Dataset extract:
○ ○ ○ ○ ○
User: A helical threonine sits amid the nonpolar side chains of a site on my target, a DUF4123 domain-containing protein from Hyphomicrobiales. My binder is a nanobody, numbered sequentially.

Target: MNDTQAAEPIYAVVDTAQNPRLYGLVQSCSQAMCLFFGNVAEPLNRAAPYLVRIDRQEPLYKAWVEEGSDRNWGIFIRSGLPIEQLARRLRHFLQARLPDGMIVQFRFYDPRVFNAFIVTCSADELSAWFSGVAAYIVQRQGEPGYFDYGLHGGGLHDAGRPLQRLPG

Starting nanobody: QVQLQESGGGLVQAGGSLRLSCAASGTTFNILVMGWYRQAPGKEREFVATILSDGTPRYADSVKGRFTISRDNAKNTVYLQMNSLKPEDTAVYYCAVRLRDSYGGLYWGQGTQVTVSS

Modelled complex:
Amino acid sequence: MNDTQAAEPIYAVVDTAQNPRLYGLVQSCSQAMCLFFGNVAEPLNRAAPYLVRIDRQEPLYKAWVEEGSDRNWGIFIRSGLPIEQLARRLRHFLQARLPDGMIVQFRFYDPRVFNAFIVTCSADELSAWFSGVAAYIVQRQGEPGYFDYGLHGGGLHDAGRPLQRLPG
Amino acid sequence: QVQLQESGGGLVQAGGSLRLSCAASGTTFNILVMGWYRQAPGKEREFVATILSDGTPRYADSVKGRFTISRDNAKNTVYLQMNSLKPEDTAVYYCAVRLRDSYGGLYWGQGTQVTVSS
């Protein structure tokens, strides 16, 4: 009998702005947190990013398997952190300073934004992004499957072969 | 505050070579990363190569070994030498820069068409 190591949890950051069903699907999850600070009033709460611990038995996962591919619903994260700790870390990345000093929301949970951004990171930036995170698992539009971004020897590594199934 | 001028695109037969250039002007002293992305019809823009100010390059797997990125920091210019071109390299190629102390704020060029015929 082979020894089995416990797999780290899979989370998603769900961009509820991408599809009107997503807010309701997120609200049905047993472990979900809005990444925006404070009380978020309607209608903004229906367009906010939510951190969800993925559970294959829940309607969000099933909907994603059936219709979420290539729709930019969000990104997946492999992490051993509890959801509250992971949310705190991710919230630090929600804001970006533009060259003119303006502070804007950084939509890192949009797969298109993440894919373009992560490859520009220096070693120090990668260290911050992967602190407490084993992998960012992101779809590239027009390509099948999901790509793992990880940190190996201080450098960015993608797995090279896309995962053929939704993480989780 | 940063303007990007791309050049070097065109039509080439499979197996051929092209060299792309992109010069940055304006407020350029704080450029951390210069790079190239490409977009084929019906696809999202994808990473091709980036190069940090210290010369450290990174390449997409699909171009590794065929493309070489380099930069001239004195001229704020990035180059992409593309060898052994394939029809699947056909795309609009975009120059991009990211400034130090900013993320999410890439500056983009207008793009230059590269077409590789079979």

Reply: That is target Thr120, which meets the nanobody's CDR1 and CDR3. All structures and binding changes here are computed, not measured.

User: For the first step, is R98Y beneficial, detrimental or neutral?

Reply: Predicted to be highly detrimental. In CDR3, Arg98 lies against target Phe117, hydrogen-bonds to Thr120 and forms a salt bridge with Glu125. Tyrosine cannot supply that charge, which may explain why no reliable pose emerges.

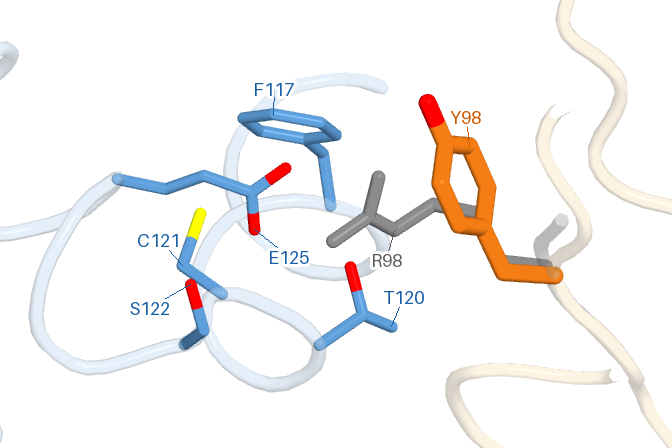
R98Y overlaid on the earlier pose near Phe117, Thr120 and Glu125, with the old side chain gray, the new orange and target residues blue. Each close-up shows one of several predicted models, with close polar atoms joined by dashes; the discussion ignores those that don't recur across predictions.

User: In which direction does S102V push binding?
○ ○ ○ ○ ○
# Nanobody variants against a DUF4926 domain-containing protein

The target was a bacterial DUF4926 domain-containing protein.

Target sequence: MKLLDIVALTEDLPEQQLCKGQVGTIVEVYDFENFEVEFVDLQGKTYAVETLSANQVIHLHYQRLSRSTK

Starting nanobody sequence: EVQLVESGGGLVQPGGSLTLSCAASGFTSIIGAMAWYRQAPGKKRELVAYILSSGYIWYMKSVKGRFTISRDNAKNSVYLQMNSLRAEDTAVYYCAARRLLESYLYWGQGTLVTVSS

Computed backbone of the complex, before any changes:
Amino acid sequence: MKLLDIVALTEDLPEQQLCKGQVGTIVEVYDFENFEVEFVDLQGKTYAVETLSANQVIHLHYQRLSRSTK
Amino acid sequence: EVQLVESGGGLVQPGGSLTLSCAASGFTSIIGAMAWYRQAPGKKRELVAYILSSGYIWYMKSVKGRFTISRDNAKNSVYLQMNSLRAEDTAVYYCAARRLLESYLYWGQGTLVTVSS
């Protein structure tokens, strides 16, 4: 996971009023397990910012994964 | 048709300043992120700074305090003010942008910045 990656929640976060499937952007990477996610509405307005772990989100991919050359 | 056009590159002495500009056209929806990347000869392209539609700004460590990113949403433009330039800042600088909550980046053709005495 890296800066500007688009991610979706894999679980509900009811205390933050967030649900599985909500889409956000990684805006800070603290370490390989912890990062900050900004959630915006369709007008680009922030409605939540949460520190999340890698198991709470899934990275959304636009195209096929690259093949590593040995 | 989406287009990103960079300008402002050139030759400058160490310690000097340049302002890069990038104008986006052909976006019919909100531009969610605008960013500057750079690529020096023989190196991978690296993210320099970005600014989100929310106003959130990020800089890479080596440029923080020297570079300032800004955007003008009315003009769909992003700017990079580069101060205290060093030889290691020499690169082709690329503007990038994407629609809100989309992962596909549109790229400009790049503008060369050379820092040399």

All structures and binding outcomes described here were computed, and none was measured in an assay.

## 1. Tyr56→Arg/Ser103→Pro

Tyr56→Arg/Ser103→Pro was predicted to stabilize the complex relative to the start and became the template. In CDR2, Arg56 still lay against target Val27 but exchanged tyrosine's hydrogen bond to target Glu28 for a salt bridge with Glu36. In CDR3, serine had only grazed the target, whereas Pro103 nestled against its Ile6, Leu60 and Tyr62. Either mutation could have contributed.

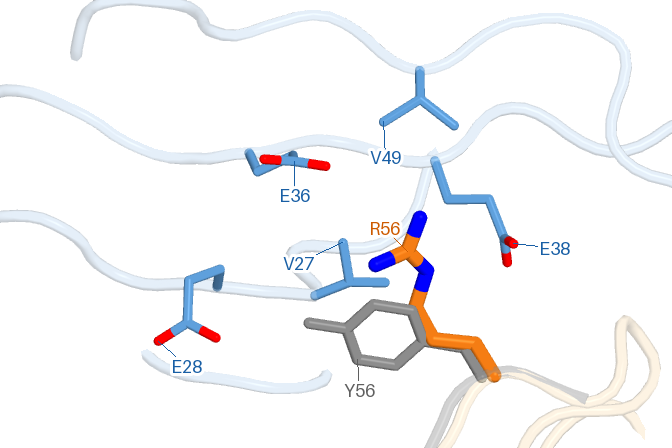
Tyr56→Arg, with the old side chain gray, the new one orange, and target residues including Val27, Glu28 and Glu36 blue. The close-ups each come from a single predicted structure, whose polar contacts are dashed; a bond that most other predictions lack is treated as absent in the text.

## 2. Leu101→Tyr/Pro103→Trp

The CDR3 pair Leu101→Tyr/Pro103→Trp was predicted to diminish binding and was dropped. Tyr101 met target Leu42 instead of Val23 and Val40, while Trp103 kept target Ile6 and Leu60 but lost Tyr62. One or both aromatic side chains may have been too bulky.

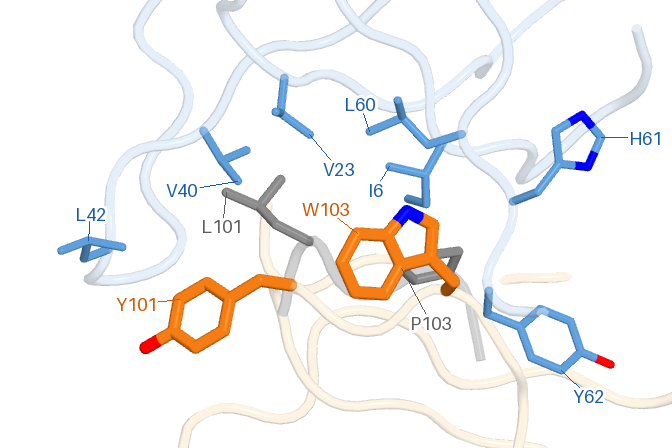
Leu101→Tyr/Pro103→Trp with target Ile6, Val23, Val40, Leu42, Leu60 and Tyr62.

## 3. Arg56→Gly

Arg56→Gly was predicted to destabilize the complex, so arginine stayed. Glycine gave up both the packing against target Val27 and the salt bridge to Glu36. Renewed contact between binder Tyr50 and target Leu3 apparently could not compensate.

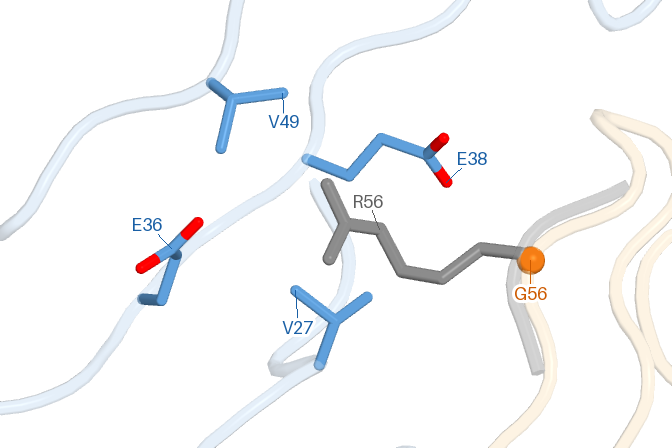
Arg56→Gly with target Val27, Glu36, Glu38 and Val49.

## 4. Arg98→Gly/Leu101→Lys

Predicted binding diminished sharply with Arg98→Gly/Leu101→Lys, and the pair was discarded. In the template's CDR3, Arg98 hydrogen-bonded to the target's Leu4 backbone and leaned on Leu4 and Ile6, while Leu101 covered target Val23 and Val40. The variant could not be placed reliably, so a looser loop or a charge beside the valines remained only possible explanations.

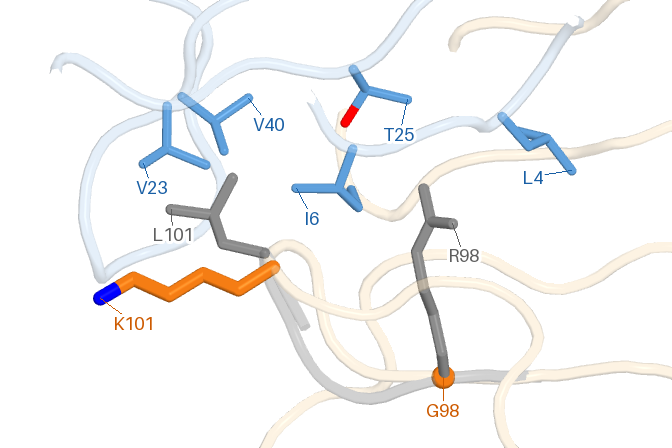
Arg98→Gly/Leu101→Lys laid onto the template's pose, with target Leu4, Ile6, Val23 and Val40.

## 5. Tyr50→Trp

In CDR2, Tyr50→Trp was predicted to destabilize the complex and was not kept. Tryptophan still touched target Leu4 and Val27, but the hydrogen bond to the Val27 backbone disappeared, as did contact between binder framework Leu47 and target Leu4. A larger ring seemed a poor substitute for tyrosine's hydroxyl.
○ ○ ○ ○ ○
Work instructions: Would you print exactly the lines in the listing above, from the line bearing "## 2. Leu101→Tyr/Pro103→Trp" through the line bearing "## 3. Arg56→Gly", leaving out all pictures?

Solution:
## 2. Leu101→Tyr/Pro103→Trp

The CDR3 pair Leu101→Tyr/Pro103→Trp was predicted to diminish binding and was dropped. Tyr101 met target Leu42 instead of Val23 and Val40, while Trp103 kept target Ile6 and Leu60 but lost Tyr62. One or both aromatic side chains may have been too bulky.

Leu101→Tyr/Pro103→Trp with target Ile6, Val23, Val40, Leu42, Leu60 and Tyr62.

## 3. Arg56→Gly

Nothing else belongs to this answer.